By Irene Hannon, author of Driftwood Bay
When I launched my fiction-writing career many years ago, I thought having an agent would be advantageous—not to mention prestigious. It was a sentiment shared by most authors I knew.
But my early career ended up being focused on category romance, and as I quickly learned, an agent in that situation is little more than an unnecessary expense. Category romance contracts are boilerplate and largely nonnegotiable (aside from a couple of items like author copies). So, an agent won’t be able to get you anything you can’t ask for yourself—yet they’ll still take their full fifteen percent.
When I decided to branch into longer, trade-length books, I knew I’d need to switch publishers. By then, it had become more difficult to connect with non-category publishers without an agent.
So, I got one—and he did sell my first suspense series.
However, having spent more than two decades in an executive level position at a Fortune 500 company, I was familiar with the give and take of negotiation. I had also educated myself through the years on publishing contracts. So other than making that initial connection, my agent did very little for me.
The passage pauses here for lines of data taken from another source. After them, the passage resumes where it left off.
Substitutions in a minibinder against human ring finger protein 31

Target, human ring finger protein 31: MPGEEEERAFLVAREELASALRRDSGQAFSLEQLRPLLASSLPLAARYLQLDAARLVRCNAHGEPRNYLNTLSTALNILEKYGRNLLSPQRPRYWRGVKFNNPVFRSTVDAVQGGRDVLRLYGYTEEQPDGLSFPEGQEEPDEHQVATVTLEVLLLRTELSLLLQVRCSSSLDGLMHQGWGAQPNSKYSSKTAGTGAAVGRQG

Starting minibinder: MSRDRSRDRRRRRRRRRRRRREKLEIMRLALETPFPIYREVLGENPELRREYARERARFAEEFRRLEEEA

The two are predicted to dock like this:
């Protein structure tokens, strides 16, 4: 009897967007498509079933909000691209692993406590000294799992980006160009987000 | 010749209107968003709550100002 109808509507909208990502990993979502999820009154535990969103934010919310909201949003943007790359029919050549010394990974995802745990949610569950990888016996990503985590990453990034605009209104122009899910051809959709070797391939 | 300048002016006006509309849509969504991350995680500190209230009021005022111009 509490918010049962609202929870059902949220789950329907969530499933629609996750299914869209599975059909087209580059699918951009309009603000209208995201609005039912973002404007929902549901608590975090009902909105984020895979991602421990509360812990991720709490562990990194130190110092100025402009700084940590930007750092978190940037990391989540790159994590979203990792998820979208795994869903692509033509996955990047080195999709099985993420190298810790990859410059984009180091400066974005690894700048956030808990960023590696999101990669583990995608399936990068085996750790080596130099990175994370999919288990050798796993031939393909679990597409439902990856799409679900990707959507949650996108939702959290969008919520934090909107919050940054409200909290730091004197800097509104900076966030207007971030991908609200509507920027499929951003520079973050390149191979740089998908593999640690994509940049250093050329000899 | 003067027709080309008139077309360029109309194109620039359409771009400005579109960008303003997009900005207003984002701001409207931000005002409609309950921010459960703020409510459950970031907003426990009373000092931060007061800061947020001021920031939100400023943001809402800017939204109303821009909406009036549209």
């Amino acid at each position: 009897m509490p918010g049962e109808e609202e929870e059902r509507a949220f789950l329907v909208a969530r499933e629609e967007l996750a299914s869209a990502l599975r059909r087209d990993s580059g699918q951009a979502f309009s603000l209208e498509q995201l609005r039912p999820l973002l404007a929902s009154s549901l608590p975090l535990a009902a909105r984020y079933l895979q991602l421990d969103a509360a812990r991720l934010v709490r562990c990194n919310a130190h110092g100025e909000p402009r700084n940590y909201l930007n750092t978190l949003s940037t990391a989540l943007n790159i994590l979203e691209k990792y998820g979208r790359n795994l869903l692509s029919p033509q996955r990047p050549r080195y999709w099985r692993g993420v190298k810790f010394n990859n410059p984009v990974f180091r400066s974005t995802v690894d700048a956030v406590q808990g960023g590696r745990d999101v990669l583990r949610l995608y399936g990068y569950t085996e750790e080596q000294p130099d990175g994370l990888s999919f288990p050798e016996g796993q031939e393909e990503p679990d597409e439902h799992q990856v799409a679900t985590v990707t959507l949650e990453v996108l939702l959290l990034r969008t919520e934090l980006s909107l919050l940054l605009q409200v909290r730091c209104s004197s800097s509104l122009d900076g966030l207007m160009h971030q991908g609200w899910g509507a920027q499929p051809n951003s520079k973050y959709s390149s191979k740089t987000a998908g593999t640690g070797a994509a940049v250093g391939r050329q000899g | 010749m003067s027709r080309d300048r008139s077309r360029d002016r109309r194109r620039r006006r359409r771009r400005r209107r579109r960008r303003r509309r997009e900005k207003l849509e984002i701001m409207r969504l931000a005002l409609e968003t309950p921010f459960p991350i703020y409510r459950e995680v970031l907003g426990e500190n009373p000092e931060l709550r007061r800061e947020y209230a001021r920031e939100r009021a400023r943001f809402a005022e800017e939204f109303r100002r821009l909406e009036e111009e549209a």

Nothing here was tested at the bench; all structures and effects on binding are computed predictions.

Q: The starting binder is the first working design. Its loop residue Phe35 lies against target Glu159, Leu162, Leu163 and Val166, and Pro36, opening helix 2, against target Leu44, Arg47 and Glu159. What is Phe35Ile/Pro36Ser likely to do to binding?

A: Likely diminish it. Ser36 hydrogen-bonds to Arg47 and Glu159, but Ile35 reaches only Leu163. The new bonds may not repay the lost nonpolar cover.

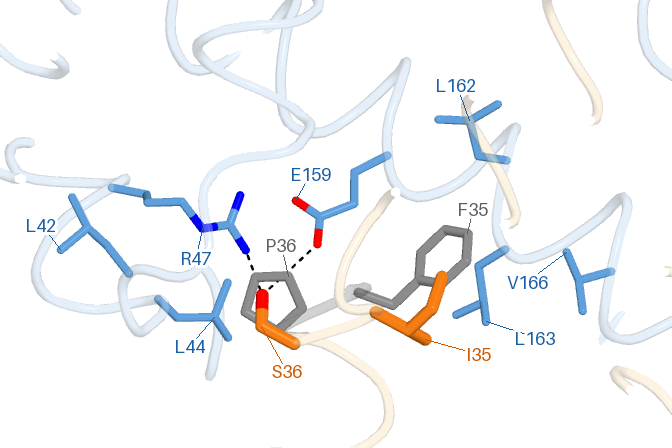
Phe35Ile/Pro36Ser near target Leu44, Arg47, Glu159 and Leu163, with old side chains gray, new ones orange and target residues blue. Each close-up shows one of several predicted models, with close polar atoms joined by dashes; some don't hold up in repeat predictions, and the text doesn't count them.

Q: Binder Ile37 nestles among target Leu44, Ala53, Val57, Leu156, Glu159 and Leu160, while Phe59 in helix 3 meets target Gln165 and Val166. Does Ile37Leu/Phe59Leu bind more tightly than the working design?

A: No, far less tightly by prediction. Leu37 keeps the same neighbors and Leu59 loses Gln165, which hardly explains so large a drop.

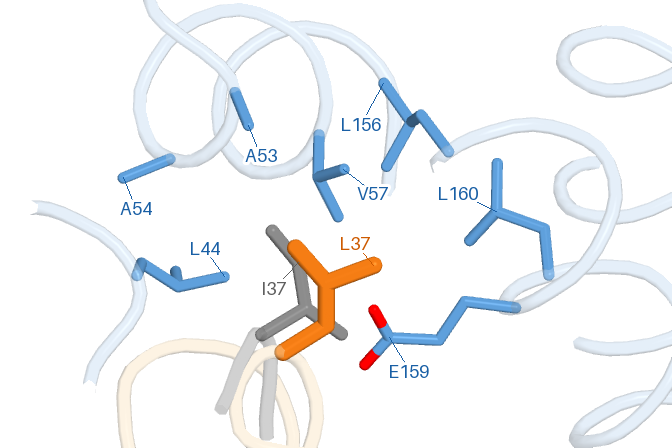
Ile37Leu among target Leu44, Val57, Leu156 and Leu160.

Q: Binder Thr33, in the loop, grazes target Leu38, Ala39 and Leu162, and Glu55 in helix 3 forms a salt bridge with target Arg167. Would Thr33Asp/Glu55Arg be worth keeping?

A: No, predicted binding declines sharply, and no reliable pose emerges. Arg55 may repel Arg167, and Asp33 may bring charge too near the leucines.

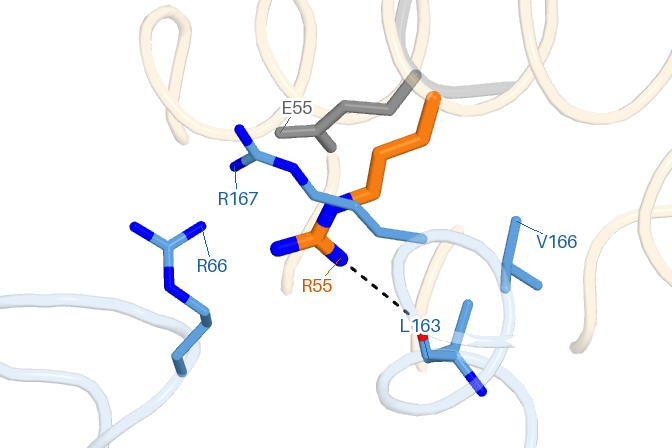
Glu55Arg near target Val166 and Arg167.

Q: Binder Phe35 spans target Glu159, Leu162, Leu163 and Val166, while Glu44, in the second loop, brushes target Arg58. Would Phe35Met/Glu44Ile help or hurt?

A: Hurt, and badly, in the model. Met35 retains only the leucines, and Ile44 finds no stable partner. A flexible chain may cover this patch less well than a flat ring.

When it came time to pitch a second series, I sent him a one-page proposal, with a one-paragraph synopsis of each of the books. He passed it on to my publisher—and they bought it immediately. Virtually no work was required on his part…yet he collected his fifteen percent (and continues to collect it to this day, since the series is still selling).
At this point, I decided the agent model wasn’t working for me. I was comfortable reviewing contracts and asking for what I wanted, and I anticipated a long run with my publisher. What value was my agent adding?
Just as I was about to sever our relationship, my publisher contacted him and asked for another contract. Absolutely zero work was required on his part. But since he was still the agent of record, he got his percentage.
Needless to say, we’ve since parted ways. I now negotiate my own contracts, though I do have a literary attorney in New York who I use on occasion. But that’s a pay-as-you-go arrangement, which works far better for me.
While I realize an agent may make sense for some authors who intend to take advantage of the smorgasbord of services they offer—publisher contacts, industry information, contract negotiation, contract analysis, manuscript review, hand holding. However, all I ever used my agent for was negotiating contracts. So, I was paying for a smorgasbord I didn’t need.
For those still waiting for their first contract, a literary agent may help you get your work in front of an editor. But remember that many editors attend writing conferences, and you may be able to make a personal connection yourself. It’s an option that could be worth exploring.
Whether you decide to get an agent or not, I’ll share one piece of advice. Educate yourself on the industry and on contracts—and review every contract word for word. Because no one will ever care as much about your career as you do.